连翘却红肿着眼睛瞪了蒋凤麟一下,那种从一开就做错了感觉又开始抬头。她伸手把琪琪抱回来:“妈妈她……心里不舒服,你多跟她说说话。还有,你自己的身体也多注意,我回去等你电话,衣服和吃的我来准备,你就不要担心了。”
说完就抱着孩子往电梯口走去,琪琪却在这时候闹别扭,不想跟贺骏驰分开,一直扭着身子嚷嚷,连翘心烦意乱地拍了她小屁屁两下,她就哇一声哭了出来。
这丫头也不知道在哪里学的,最近总这样,一不如她的意就哭。
在病房区影响不好,连翘只得走得更快。
蒋凤麟从后面追了上来,心里还在回味着贺骏驰刚才跟他说的话,却听到了琪琪的哭声,还听到连翘的说教。
“孩子还小,你别这么凶啊。”蒋凤麟心疼地看着泪眼汪汪的女儿。
“你懂什么?”连翘的声音还沙哑着,“就是趁着年纪还小就要教她学好,别将来跟我一样,把人生过得一塌糊涂!”

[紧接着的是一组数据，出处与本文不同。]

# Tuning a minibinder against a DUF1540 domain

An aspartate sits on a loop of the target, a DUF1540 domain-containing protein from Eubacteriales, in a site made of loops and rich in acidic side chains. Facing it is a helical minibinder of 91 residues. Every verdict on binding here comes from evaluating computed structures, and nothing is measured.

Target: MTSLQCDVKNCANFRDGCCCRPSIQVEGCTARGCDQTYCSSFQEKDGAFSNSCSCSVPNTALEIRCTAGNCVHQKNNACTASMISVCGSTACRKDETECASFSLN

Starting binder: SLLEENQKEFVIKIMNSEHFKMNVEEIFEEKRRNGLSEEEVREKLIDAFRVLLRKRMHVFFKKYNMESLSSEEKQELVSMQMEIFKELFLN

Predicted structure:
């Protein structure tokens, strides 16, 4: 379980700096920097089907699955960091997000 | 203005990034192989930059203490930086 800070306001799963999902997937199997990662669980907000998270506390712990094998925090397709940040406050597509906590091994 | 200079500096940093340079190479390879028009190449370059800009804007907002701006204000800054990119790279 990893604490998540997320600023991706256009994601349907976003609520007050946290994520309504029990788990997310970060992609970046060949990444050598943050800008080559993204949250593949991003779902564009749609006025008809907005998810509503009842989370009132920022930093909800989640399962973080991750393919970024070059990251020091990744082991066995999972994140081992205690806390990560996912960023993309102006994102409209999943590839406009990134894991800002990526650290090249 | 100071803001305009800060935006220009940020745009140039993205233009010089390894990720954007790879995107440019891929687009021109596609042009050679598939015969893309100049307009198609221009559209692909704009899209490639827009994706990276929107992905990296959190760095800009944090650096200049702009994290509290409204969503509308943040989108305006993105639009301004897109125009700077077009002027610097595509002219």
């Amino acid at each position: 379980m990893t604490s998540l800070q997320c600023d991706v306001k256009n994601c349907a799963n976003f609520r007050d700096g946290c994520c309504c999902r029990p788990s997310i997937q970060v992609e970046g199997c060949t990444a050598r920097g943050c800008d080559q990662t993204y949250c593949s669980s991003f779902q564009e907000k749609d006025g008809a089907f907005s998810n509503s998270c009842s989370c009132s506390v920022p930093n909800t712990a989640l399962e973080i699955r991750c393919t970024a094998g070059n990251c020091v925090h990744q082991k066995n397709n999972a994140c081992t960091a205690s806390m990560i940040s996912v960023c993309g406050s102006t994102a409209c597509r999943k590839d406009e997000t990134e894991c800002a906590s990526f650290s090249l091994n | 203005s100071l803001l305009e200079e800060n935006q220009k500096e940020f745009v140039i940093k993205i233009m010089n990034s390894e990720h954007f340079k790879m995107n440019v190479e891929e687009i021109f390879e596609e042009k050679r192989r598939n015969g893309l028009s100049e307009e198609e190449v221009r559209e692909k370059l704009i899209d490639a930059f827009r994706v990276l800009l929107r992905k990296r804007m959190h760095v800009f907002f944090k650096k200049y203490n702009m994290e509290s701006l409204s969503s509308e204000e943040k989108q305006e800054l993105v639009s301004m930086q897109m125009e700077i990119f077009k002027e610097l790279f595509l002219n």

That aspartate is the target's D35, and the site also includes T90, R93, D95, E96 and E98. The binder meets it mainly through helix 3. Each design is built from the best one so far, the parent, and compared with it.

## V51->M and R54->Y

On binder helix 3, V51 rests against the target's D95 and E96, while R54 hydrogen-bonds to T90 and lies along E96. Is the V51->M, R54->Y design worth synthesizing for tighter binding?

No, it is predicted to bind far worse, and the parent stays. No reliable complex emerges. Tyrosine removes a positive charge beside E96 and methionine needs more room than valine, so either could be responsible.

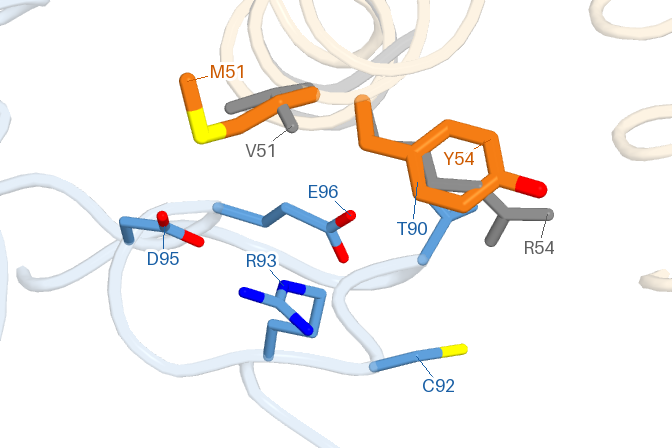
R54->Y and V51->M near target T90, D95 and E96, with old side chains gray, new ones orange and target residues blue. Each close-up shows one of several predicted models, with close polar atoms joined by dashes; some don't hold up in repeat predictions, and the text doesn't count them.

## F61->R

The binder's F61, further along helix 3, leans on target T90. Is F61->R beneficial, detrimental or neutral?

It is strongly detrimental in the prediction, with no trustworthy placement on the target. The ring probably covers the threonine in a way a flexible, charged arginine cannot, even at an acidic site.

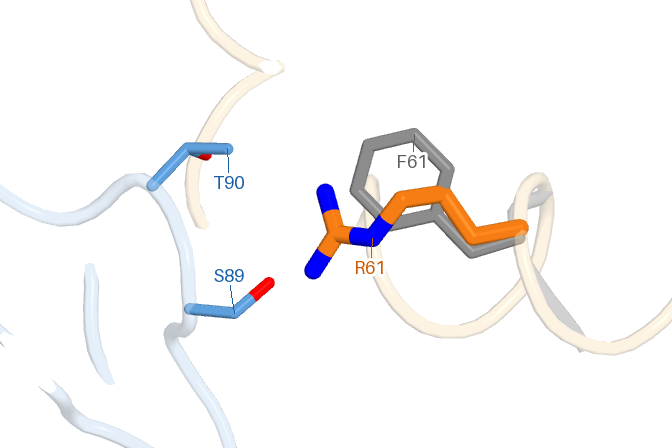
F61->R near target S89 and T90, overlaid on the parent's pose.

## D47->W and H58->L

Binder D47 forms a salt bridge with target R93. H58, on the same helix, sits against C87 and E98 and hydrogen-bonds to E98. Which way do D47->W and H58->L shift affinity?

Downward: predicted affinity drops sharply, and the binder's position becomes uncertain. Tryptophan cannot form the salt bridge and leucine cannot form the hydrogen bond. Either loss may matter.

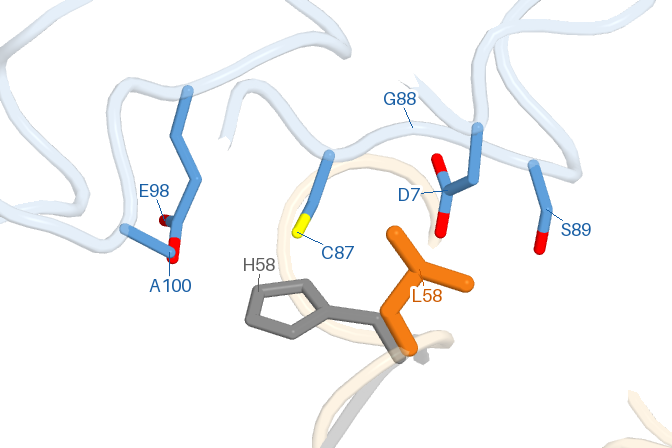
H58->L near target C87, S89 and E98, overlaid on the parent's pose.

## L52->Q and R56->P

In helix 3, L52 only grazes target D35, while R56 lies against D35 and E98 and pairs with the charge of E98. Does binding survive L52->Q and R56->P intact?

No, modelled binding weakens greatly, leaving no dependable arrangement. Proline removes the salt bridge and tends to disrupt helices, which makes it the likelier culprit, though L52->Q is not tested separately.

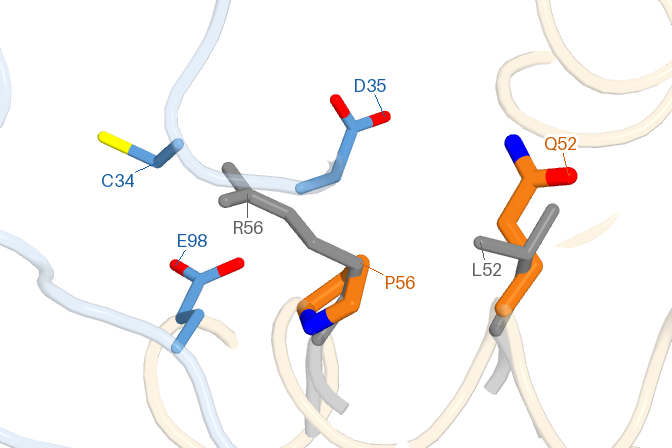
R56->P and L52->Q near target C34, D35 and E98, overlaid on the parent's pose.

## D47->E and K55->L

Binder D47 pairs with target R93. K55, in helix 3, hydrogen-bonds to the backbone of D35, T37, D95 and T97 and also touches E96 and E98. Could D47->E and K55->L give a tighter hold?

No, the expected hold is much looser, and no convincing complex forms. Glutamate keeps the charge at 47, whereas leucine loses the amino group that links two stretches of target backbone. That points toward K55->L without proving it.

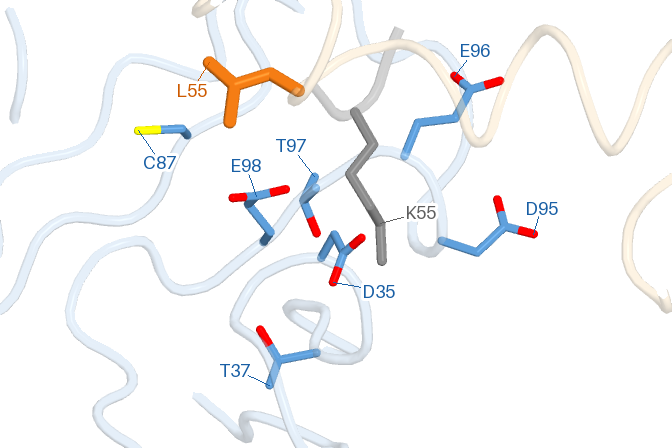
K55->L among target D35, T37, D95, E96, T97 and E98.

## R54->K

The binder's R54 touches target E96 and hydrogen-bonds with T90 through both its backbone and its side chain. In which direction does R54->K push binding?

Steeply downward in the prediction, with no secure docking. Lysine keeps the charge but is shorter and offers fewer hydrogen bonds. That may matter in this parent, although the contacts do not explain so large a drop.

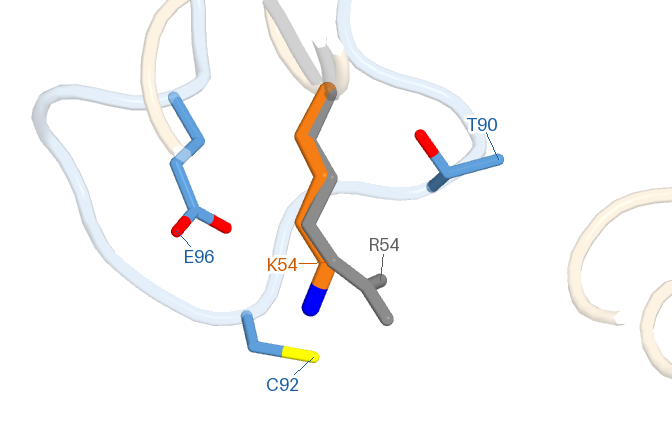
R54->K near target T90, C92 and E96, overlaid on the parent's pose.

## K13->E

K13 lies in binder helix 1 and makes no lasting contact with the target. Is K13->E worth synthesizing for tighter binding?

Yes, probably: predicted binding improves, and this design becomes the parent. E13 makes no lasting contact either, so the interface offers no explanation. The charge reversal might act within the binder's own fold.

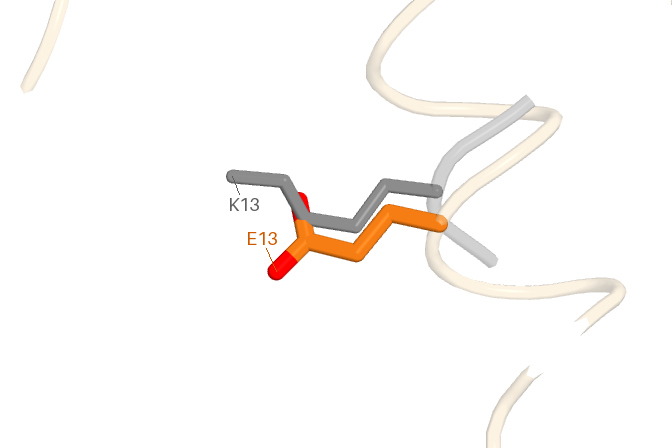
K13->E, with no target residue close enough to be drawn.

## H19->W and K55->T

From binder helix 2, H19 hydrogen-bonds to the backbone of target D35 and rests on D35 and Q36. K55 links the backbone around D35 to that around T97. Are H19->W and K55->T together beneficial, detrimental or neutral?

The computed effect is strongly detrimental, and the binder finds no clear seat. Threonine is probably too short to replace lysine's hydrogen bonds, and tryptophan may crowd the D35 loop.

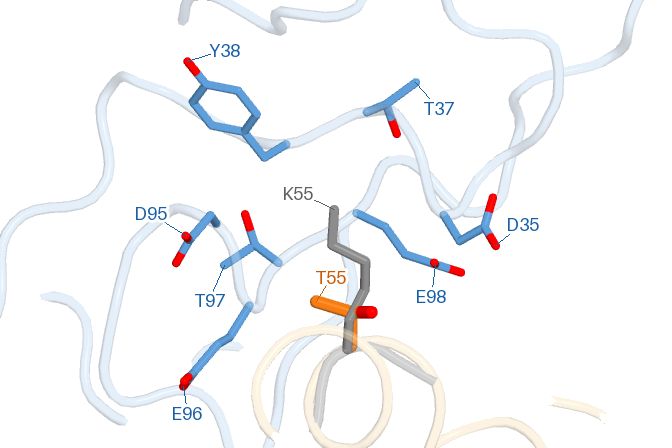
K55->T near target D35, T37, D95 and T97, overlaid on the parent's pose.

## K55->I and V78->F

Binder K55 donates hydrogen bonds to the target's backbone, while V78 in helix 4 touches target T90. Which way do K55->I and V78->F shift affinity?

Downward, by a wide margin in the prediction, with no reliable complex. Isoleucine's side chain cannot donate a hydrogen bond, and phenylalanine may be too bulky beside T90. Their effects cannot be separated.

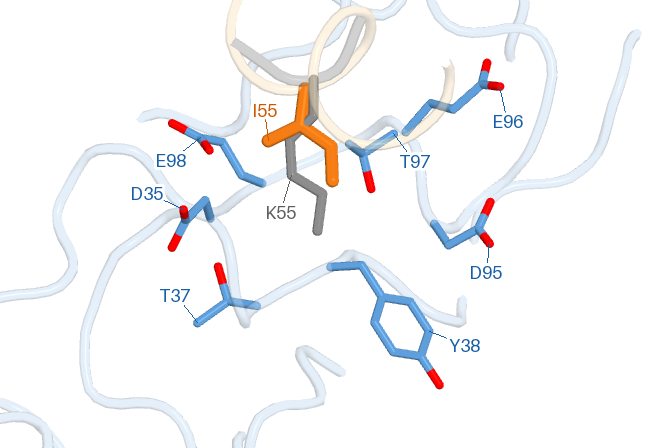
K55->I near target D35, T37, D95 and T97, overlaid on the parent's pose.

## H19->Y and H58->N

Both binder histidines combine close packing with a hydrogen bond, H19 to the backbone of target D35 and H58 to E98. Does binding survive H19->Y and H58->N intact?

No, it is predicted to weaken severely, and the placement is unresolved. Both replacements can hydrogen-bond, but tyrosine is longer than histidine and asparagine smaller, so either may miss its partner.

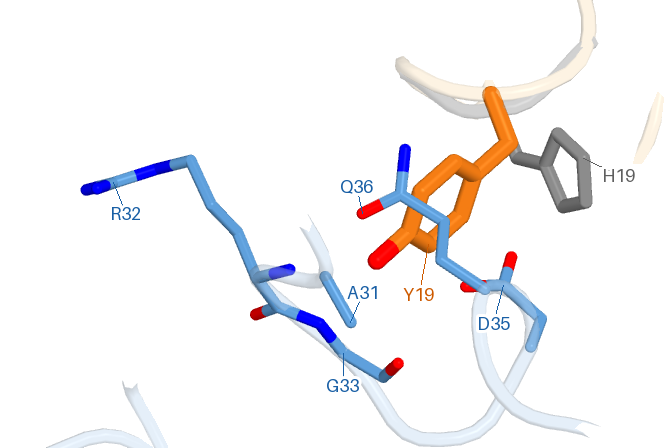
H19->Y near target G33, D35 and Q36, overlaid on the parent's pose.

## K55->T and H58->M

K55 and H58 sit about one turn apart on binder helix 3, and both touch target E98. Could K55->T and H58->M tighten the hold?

把真相揭开,不只是打击了古明芳,也让连翘心里的负罪感飙升到了一个极值。
她当初应该拒绝贺骏驰结婚的提议……不,她当初一知道蒋凤麟订婚就应该离开他的,这样她妈妈就不会被气得病发,不会意外发现有孩子……
可看着女儿可怜兮兮又可爱的样子,连翘又觉得,不是应不应该的问题,而是冥冥中自有注定。
有一样是不能否定的。
在所有的不幸之中,幸运地得到了这个女儿。孩子是老天爷赐予的礼物,不管她是在什么情况下出生的,她都不能放弃她。她妈妈当初,也是这么想的吧。
蒋凤麟知道她情绪不好,只能适时沉默。
现在在连翘眼里,只怕他说什么做什么都是错的。
也许是感知到大人低沉的情绪,孩子就算不哭了也还有些不安,这回去的路上就不肯再坐儿童座椅,非得要连翘抱着,一松手就要哭闹,连翘只得耐下心一路抱着她。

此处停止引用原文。